SD, FP, JS, JG, MH and RT designed the study. SD performed the pollen distribution assessments. FP, MH, TL, JZ, MB, VZ, PK and RT were involved in clinical investigations, SK and TK performed IgE diagnostics, TH conducted the plotting of Figure S1 and was involved in managing the pollen traps, MB counted the pollen of the Burkard (Hirst-type) pollen traps. SK provided local knowledge of A. altissima. FP, SD, RT, and JS prepared the draft.

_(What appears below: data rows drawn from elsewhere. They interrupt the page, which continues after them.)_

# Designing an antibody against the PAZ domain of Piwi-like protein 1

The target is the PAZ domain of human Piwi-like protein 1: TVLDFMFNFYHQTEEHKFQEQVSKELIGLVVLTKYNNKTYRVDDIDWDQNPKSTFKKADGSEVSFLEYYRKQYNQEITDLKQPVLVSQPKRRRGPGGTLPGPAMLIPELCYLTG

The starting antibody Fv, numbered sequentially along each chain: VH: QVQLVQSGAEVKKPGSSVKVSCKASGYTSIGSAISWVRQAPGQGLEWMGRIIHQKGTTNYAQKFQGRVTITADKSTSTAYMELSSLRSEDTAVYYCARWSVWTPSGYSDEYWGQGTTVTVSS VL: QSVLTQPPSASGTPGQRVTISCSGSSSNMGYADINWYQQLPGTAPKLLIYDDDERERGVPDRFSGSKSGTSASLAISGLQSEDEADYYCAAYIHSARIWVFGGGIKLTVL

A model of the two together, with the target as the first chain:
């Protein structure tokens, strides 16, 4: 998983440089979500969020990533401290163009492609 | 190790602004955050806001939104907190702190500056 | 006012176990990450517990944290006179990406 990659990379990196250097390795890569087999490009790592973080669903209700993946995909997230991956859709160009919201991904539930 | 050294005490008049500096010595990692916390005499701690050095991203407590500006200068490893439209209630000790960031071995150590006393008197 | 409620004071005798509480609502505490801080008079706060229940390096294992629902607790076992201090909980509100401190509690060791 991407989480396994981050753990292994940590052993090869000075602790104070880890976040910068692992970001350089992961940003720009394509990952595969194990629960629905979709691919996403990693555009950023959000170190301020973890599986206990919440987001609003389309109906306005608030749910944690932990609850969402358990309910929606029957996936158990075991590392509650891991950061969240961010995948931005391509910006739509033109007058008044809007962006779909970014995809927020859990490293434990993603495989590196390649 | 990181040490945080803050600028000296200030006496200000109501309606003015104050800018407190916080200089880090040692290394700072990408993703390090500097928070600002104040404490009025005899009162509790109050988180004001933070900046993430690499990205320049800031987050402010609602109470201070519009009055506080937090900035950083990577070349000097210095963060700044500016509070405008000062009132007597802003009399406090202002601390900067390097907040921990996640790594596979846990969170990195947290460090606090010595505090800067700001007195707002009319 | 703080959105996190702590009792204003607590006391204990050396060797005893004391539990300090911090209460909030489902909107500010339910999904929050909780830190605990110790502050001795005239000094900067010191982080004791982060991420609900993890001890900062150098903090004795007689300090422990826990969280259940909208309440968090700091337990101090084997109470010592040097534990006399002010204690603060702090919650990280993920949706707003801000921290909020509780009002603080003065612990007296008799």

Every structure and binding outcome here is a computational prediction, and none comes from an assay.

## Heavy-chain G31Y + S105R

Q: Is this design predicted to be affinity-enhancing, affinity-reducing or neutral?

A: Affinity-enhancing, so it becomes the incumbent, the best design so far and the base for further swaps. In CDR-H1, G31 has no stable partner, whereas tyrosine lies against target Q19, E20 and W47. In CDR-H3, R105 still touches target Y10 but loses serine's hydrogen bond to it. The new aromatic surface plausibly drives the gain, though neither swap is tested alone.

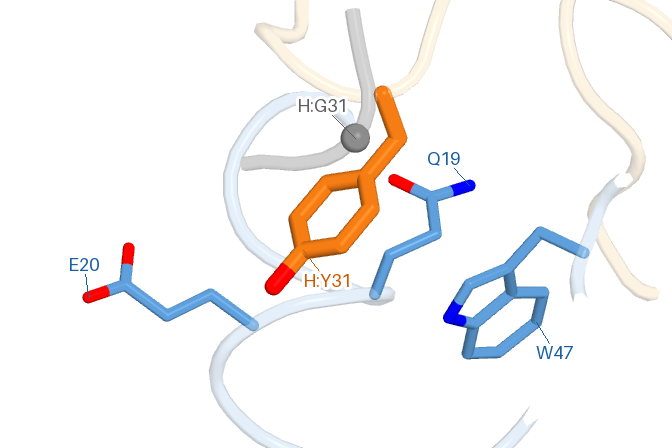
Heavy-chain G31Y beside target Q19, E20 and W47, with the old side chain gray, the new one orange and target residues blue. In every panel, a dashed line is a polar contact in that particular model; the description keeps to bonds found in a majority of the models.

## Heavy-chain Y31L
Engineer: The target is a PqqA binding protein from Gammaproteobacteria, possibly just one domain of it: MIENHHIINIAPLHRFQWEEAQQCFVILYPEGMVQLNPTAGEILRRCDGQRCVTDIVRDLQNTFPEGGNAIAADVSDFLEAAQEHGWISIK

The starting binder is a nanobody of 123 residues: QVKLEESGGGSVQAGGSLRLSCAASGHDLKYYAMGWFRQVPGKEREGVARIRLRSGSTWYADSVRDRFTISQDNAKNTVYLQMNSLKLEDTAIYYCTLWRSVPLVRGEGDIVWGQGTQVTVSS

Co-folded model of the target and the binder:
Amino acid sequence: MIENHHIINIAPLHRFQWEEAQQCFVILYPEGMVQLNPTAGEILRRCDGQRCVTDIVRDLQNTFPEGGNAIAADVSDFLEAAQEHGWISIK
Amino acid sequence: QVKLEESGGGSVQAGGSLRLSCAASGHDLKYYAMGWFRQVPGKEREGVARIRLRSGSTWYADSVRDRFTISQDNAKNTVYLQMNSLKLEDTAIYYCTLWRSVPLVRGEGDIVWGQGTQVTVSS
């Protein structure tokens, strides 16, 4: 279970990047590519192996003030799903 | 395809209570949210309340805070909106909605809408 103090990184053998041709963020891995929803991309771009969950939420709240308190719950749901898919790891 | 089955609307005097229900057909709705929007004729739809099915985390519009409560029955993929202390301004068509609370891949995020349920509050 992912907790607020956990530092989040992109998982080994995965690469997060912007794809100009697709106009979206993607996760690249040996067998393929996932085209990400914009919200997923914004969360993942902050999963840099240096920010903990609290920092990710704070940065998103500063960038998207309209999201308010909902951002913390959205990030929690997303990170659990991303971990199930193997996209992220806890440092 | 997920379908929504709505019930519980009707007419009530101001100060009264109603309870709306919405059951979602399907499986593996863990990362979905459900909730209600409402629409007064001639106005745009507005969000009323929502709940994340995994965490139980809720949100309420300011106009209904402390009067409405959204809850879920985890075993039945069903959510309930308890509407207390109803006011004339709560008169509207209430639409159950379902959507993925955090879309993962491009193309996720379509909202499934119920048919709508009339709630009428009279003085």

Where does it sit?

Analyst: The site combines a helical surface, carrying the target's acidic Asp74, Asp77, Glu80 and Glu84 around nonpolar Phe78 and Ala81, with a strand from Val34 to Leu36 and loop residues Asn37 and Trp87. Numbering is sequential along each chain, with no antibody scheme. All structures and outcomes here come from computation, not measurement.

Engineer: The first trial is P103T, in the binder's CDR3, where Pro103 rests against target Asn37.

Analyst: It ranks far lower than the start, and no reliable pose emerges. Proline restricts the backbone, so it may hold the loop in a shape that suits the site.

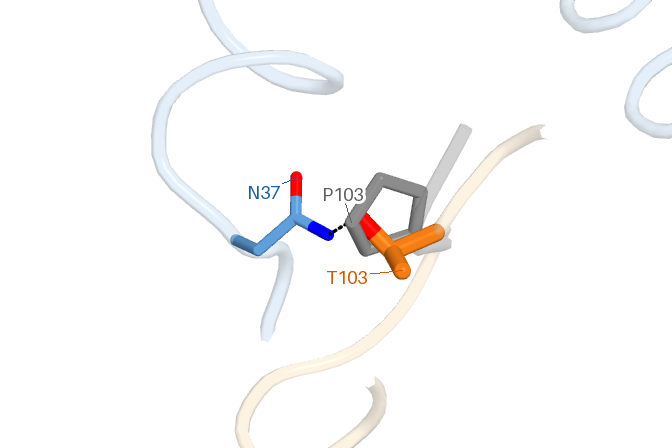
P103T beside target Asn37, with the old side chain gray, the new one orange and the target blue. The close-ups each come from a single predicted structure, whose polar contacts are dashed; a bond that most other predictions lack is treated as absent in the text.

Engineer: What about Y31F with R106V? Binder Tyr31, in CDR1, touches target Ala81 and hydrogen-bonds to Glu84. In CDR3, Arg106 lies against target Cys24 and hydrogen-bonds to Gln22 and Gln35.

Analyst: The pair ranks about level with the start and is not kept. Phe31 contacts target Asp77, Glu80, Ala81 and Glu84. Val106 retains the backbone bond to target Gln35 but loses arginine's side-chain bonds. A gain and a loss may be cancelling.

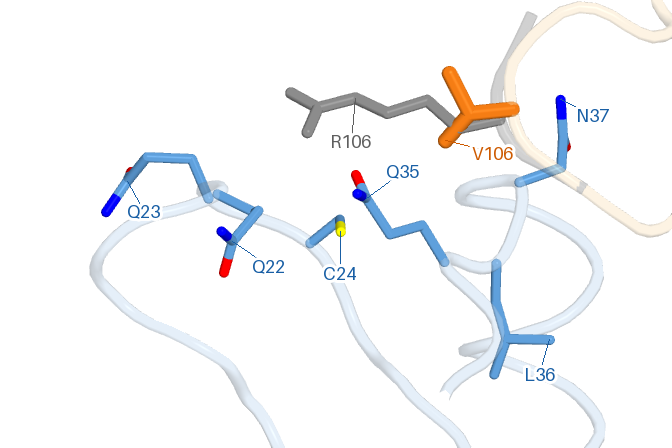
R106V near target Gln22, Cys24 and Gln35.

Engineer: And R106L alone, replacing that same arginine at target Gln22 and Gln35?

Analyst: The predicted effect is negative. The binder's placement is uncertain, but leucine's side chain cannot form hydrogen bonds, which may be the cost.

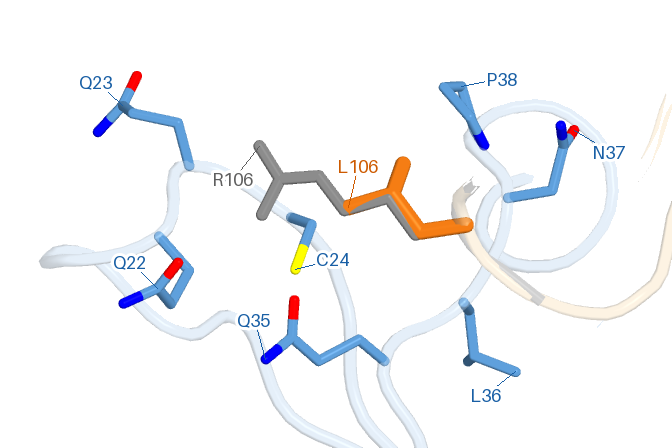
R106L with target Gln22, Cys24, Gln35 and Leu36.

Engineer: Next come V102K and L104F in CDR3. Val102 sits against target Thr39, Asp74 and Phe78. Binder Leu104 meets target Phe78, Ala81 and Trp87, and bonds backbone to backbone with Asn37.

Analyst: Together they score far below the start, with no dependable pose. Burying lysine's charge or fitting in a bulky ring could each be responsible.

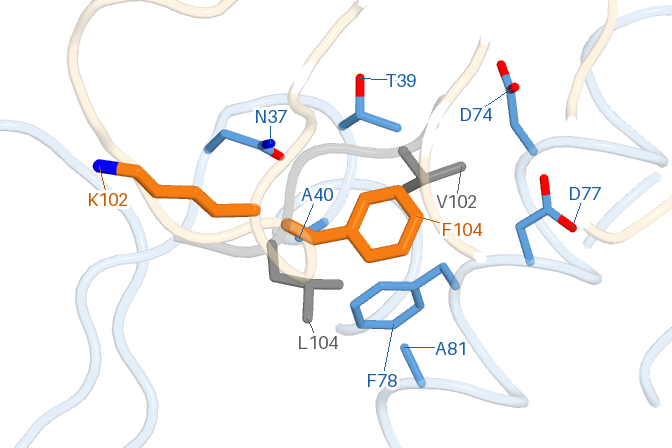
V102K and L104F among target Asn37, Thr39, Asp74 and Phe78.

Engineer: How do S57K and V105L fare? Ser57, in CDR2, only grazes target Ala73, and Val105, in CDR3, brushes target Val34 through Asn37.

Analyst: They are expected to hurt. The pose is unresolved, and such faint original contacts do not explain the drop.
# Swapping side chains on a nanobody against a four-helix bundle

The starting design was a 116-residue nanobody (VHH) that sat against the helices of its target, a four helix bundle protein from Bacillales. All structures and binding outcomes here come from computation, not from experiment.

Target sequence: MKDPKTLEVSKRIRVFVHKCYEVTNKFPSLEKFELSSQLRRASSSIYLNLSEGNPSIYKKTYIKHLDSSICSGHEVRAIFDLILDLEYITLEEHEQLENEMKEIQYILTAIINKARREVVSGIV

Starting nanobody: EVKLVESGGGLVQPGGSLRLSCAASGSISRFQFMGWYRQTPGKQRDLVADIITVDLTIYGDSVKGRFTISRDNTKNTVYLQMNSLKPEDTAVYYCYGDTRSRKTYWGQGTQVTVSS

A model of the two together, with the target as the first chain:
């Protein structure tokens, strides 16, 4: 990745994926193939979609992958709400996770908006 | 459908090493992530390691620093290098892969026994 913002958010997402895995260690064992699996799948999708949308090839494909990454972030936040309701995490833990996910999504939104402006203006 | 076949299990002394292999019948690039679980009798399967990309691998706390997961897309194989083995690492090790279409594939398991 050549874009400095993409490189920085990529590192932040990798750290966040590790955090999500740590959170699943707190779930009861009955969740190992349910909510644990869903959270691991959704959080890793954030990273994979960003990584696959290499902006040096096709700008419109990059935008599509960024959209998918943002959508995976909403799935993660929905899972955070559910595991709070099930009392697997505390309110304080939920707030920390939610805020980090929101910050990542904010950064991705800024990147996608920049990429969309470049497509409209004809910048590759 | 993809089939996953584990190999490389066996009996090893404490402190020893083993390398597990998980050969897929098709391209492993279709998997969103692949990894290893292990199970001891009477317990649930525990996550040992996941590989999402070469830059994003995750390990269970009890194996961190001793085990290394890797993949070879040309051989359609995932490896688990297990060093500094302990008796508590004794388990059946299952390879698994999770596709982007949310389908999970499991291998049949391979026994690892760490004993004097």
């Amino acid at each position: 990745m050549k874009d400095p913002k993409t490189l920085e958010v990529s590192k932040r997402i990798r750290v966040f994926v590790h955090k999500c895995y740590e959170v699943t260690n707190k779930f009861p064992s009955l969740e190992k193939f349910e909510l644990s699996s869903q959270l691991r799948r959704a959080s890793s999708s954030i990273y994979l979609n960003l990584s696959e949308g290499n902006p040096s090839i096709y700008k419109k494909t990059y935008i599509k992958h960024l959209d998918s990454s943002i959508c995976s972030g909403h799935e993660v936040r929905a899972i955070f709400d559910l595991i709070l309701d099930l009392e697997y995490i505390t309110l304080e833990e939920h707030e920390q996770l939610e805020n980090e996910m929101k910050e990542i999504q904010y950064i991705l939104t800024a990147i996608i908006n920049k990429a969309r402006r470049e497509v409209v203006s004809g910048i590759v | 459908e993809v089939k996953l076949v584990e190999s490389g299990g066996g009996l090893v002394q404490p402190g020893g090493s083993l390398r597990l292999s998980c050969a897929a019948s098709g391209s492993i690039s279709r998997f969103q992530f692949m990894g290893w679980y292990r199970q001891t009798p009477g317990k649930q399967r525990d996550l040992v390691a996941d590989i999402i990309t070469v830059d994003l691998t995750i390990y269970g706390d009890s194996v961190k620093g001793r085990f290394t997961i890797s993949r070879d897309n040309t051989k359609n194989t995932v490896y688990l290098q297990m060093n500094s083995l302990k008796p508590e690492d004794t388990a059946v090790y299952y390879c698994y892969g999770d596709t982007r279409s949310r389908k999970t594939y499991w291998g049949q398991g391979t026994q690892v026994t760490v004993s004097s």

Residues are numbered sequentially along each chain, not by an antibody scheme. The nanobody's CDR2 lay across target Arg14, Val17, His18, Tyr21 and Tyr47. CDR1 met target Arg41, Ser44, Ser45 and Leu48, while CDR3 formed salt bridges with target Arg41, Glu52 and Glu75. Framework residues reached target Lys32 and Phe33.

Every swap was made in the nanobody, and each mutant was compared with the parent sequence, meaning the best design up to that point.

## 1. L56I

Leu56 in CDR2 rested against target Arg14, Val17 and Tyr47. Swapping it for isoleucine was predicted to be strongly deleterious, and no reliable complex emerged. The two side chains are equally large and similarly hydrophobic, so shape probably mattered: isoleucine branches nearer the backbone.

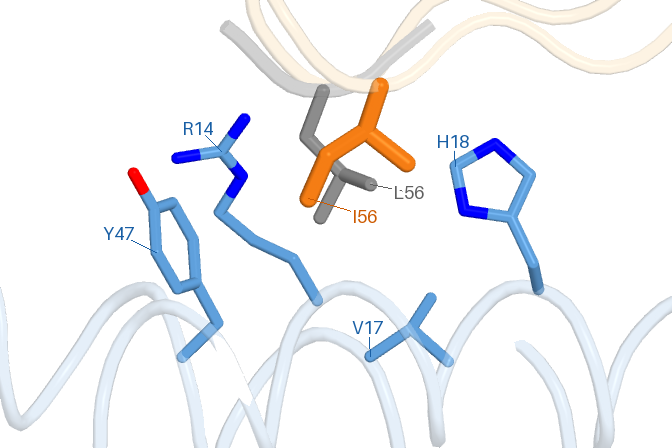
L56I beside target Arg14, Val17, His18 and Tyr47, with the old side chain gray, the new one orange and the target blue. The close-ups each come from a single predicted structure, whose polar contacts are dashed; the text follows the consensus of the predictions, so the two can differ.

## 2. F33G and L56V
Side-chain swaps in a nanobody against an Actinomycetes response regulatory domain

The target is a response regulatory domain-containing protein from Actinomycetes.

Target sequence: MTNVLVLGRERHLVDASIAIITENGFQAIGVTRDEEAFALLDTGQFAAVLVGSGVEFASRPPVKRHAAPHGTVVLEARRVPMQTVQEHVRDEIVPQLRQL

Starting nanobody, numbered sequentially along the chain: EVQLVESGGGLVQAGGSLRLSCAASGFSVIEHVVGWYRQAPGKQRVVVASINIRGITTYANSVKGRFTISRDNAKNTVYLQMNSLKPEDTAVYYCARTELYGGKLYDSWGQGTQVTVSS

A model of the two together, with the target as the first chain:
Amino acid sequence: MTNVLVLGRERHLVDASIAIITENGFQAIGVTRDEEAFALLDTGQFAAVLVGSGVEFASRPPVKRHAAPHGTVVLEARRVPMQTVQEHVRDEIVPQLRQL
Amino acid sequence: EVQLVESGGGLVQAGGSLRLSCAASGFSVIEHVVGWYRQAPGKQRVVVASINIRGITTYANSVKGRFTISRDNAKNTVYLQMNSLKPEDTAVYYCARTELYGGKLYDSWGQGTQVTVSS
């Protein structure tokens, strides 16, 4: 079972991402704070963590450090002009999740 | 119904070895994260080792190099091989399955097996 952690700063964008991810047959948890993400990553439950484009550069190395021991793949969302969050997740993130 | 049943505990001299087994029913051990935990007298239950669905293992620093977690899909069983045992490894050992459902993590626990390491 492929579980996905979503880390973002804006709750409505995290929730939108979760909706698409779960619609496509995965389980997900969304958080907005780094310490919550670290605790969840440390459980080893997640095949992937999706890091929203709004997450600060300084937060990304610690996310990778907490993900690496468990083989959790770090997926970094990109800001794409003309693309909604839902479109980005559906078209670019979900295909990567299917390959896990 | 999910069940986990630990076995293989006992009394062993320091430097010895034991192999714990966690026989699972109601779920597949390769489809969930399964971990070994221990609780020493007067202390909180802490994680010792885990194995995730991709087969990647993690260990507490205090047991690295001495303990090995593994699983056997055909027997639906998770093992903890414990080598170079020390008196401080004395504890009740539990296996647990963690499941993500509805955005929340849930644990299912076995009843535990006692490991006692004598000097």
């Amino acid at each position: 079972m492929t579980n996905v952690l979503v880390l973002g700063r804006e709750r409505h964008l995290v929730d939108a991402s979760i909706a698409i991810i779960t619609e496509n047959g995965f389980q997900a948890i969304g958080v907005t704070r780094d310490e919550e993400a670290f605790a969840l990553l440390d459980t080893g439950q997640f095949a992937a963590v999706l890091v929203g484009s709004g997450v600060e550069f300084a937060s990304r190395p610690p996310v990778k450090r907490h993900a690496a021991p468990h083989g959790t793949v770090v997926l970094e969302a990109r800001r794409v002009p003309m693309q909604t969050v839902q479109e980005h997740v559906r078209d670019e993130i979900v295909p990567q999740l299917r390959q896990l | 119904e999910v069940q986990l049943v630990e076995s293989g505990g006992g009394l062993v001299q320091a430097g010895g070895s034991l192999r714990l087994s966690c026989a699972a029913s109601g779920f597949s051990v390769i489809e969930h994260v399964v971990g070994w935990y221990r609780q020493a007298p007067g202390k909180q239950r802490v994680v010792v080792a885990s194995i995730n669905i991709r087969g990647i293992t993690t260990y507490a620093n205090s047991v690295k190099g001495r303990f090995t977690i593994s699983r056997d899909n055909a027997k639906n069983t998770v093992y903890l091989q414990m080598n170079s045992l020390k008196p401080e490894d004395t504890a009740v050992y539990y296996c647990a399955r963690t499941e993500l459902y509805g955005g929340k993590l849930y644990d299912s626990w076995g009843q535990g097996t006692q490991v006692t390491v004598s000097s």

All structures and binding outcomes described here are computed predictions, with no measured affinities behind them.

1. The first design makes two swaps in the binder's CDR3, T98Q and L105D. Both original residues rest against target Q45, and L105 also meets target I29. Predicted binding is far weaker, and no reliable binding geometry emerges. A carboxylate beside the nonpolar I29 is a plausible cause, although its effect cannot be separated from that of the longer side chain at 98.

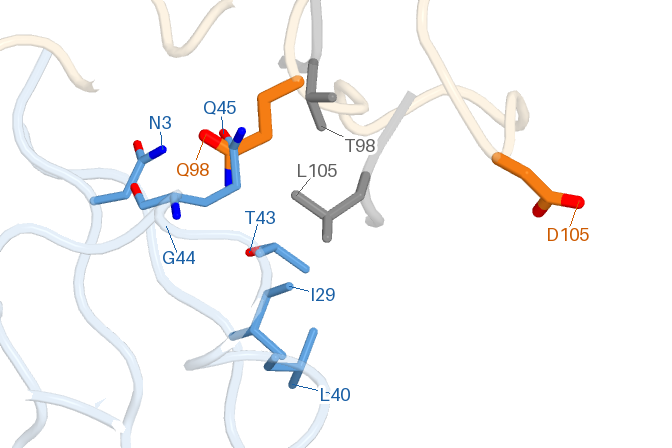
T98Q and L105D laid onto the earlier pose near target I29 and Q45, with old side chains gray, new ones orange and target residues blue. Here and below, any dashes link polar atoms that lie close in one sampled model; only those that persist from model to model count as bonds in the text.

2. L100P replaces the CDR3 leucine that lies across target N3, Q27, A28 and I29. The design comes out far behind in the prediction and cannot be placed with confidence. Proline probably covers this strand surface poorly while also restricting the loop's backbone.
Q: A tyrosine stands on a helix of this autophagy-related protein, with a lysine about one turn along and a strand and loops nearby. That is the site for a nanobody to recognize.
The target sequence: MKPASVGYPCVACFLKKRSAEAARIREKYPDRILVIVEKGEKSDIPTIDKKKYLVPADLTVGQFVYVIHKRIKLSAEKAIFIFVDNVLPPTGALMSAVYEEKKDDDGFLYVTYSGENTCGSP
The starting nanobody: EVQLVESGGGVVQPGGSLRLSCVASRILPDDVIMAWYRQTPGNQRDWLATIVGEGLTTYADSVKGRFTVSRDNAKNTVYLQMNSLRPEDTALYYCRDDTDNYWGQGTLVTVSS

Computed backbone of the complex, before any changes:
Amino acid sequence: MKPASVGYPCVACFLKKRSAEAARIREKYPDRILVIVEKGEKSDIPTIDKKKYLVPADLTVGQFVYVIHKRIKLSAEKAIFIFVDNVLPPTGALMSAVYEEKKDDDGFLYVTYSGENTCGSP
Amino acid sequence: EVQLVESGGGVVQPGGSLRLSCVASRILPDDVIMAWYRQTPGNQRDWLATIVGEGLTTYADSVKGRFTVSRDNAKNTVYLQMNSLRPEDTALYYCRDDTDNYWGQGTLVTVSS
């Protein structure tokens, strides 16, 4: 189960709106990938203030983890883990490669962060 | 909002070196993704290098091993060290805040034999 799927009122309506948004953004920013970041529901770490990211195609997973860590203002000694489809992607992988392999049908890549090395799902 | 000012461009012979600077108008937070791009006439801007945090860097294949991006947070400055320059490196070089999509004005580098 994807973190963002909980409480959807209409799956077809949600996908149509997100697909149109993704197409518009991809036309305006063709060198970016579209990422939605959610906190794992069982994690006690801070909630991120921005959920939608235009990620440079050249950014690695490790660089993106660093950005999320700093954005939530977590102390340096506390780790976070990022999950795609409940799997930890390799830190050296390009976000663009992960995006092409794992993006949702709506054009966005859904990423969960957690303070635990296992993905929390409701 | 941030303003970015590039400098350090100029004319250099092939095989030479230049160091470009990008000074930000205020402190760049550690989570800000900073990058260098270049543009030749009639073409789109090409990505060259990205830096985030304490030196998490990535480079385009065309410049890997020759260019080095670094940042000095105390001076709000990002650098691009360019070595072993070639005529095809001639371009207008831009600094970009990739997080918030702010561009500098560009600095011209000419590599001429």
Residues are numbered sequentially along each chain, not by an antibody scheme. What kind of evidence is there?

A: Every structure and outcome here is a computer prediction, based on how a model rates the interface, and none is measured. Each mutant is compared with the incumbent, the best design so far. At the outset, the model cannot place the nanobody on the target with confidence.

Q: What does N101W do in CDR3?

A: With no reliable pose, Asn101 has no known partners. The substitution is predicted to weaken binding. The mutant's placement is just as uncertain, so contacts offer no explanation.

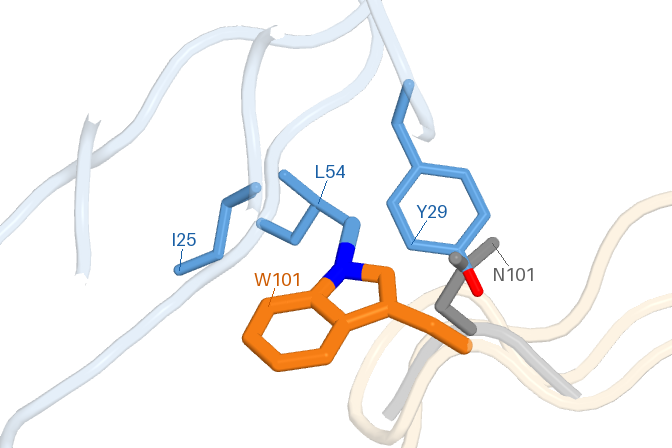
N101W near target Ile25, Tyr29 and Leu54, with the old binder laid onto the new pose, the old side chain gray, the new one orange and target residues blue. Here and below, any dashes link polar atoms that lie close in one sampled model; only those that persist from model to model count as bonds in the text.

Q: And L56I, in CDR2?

All authors made a significant contribution to the work reported, whether that is in the conception, study design, execution, acquisition of data, analysis and interpretation, or in all these areas; took part in drafting, revising or critically reviewing the article; gave final approval of the version to be published; have agreed on the journal to which the article has been submitted; and agree to be accountable for all aspects of the work. Freerk Prenzel and Regina Treudler should be considered joint first author.

Funding

Studies were co-financed by the German Research Foundation via the iDiv-Flexpool (project number: 34600830-13, 34600865-16, RA-373/20) and the research project Smart Sensor-based Digital Ecosystem Services (S2DES), funded by the European Social Fund (ESF; Grant Agreement No. 100269858). The publication was supported by the Open Access Publication Fund of the Helmholtz Association.

Disclosure

Dr Freerk Prenzel reports personal fees from Sanofi Genzyme, personal fees from Novartis, personal fees from Takeda, personal fees from Nutricia Milupa, outside the submitted work. Dr Tobias Lipek reports personal fees from Novartis, personal fees from Aimmune, personal fees from Sanofi Genzyme, outside the submitted work. Prof. Dr. Jon Genuneit reports grants from Danone Nutricia Research, grants from German Federal Ministry of Health, grants from German Federal Ministry of Education and Research, personal fees from Wiley Publishing Company & European Academy of Allergy and Clinical Immunology, outside the submitted work; In addition, Prof. Dr. Jon Genuneit has 2 patents on breast milk composition submitted by Danone Nutricia Research pending . Drs Susanne Dunker reports non-financial support from Luminex, during the conduct of the study; In addition, Drs Susanne Dunker has a patent PCT/EP2017/075553 pending to Susanne Dunker; and the work was partially funded by the German Research Foundation for support via the iDiv Flexpool Funding projects Grant Number: 34600865-16 (“Kick-off-Meeting PolDiv”), Grant Number: 34600830-13, (“PolDiv”-Project) and Grant Number: RA-373/20 (iCyt - Support Unit). The authors report no other conflicts of interest in this work.